The task> After locating the line with "What about p.Leu31Phe/p.Ile104Thr?" below, output it and each following line exactly, stopping after the line with "Scientist: The target". No pictures.

Extracted material>

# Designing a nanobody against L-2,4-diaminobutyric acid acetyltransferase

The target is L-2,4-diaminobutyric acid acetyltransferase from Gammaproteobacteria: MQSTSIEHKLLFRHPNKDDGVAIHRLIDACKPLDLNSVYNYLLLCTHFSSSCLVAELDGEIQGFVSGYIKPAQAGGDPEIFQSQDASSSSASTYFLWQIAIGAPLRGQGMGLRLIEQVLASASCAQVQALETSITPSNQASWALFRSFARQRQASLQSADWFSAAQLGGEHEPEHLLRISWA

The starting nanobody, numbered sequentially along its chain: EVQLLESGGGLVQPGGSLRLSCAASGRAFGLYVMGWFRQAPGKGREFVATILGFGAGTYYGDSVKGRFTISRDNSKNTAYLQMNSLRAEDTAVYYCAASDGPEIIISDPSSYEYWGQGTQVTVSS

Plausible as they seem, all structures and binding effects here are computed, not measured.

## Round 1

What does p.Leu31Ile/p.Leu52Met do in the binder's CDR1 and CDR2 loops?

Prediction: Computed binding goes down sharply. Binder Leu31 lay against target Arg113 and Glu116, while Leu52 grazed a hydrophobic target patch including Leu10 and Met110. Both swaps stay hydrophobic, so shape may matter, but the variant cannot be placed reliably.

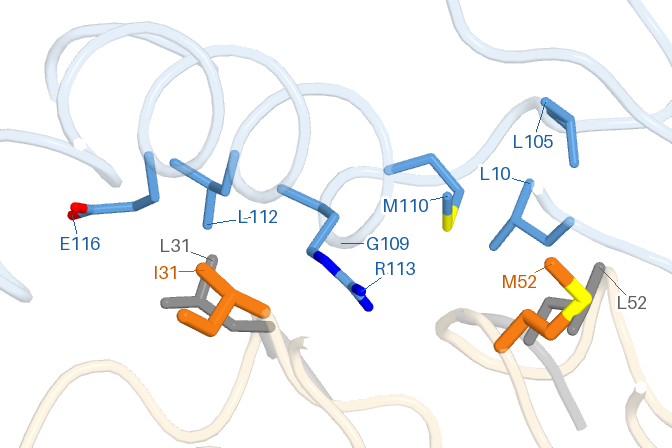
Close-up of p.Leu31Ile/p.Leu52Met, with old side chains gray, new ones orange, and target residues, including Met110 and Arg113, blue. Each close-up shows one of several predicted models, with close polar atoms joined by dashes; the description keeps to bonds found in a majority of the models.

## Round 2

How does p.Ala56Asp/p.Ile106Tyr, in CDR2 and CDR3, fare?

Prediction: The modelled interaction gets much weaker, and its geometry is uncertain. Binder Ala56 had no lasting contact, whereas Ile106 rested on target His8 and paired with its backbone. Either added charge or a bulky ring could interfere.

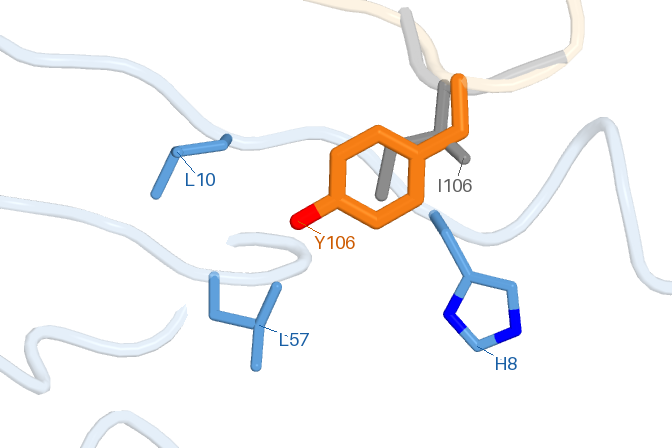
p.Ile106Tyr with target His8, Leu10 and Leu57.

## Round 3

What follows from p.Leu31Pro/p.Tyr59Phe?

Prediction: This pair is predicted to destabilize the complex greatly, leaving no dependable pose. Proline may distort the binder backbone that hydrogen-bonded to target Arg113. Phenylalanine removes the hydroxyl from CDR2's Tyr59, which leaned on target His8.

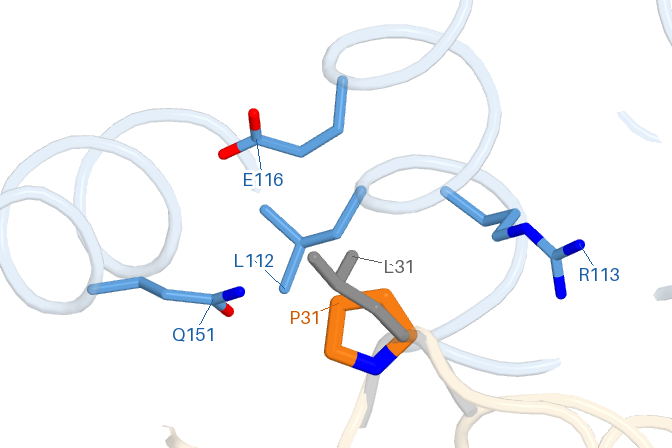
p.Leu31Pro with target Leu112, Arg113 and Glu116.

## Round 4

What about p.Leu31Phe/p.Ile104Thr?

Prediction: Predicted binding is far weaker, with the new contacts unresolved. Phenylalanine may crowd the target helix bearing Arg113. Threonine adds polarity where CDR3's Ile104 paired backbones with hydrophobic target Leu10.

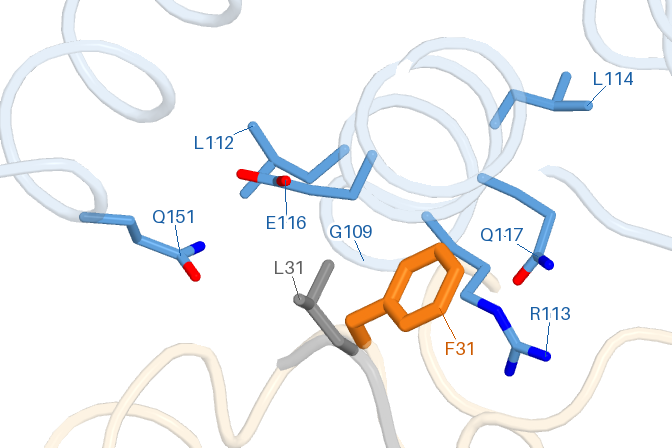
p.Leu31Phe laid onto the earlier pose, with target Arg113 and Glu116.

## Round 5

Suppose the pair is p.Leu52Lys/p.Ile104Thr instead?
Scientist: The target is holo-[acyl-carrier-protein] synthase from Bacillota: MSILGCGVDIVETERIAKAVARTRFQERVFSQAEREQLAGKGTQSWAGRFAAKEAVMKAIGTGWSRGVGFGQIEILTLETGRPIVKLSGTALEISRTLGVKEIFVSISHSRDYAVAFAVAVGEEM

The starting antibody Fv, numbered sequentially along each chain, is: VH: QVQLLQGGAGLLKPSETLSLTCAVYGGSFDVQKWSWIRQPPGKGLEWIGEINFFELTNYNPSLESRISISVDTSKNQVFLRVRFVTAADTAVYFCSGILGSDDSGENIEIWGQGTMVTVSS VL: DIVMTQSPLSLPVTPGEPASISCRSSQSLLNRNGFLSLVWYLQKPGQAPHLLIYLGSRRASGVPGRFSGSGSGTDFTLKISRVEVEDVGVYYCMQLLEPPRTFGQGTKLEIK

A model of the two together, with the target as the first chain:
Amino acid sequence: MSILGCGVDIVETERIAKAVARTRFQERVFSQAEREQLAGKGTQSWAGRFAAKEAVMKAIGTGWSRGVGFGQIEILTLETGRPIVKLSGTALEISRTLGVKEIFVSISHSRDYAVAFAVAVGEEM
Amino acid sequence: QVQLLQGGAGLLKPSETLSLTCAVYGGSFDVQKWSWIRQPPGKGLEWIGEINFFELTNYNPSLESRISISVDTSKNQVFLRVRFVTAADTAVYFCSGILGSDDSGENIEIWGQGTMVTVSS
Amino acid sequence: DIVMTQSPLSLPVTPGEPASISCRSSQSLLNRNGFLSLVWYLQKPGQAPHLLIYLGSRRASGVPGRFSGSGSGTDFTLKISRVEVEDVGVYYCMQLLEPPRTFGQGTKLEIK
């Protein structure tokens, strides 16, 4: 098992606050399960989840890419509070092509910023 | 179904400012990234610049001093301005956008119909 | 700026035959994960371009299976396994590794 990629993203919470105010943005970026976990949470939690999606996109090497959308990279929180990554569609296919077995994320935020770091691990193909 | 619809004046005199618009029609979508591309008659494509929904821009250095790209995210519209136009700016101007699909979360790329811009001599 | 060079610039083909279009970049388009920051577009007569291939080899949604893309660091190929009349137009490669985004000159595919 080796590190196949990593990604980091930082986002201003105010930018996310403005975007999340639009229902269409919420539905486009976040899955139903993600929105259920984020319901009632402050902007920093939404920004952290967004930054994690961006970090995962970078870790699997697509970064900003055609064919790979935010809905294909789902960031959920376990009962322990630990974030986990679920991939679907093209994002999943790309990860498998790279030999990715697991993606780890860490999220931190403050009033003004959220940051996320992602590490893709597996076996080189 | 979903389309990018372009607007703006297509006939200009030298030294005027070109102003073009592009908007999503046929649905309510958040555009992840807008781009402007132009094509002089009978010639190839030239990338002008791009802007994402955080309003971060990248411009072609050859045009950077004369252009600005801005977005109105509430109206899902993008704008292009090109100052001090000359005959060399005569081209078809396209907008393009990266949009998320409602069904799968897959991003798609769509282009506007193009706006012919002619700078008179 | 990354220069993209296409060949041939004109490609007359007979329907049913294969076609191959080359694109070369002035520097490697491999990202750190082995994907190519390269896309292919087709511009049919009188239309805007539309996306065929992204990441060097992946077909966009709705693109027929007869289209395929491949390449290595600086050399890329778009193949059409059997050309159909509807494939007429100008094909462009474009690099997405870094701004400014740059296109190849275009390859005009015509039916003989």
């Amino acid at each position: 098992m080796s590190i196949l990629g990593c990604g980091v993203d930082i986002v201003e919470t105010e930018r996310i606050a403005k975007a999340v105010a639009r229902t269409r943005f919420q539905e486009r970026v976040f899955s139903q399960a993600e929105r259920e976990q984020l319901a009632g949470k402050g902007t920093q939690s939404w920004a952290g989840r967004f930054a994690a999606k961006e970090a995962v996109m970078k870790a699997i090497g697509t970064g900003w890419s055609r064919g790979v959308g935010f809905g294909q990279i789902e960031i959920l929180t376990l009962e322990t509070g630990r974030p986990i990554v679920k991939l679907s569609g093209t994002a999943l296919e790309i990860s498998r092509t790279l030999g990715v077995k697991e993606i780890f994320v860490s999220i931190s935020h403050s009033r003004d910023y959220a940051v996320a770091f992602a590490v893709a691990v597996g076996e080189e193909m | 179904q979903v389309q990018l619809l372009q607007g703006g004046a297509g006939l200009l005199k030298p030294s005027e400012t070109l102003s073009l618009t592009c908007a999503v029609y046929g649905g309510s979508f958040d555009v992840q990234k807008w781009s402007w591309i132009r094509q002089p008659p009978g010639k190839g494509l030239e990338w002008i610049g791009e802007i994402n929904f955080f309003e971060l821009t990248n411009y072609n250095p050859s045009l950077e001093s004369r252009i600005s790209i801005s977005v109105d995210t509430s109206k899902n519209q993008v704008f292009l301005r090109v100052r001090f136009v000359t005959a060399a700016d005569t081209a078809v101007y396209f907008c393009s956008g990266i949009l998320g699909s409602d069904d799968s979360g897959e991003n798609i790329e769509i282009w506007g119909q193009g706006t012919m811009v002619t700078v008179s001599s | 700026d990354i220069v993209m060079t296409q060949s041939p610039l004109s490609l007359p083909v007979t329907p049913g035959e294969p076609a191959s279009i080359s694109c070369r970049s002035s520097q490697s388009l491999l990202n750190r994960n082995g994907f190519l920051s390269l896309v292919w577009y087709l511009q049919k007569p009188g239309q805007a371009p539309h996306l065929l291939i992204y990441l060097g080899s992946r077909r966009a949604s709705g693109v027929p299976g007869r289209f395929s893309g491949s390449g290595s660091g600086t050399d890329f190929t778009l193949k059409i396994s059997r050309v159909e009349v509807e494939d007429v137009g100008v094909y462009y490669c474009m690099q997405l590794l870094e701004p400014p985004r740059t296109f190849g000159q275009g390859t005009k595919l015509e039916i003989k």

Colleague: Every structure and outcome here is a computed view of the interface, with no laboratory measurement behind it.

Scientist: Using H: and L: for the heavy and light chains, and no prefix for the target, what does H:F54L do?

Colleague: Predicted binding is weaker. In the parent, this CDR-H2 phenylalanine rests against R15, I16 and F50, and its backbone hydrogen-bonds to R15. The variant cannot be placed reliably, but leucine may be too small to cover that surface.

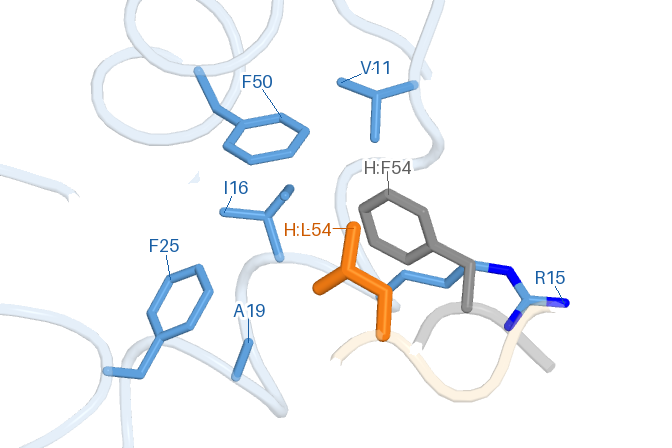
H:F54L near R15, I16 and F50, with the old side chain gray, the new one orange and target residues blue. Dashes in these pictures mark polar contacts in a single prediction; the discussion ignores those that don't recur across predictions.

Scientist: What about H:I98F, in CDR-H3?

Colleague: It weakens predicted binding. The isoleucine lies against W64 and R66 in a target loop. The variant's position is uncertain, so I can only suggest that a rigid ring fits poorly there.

Reply>
What about p.Leu31Phe/p.Ile104Thr?

Prediction: Predicted binding is far weaker, with the new contacts unresolved. Phenylalanine may crowd the target helix bearing Arg113. Threonine adds polarity where CDR3's Ile104 paired backbones with hydrophobic target Leu10.

p.Leu31Phe laid onto the earlier pose, with target Arg113 and Glu116.

## Round 5

Suppose the pair is p.Leu52Lys/p.Ile104Thr instead?
Scientist: The target is holo-[acyl-carrier-protein] synthase from Bacillota: MSILGCGVDIVETERIAKAVARTRFQERVFSQAEREQLAGKGTQSWAGRFAAKEAVMKAIGTGWSRGVGFGQIEILTLETGRPIVKLSGTALEISRTLGVKEIFVSISHSRDYAVAFAVAVGEEM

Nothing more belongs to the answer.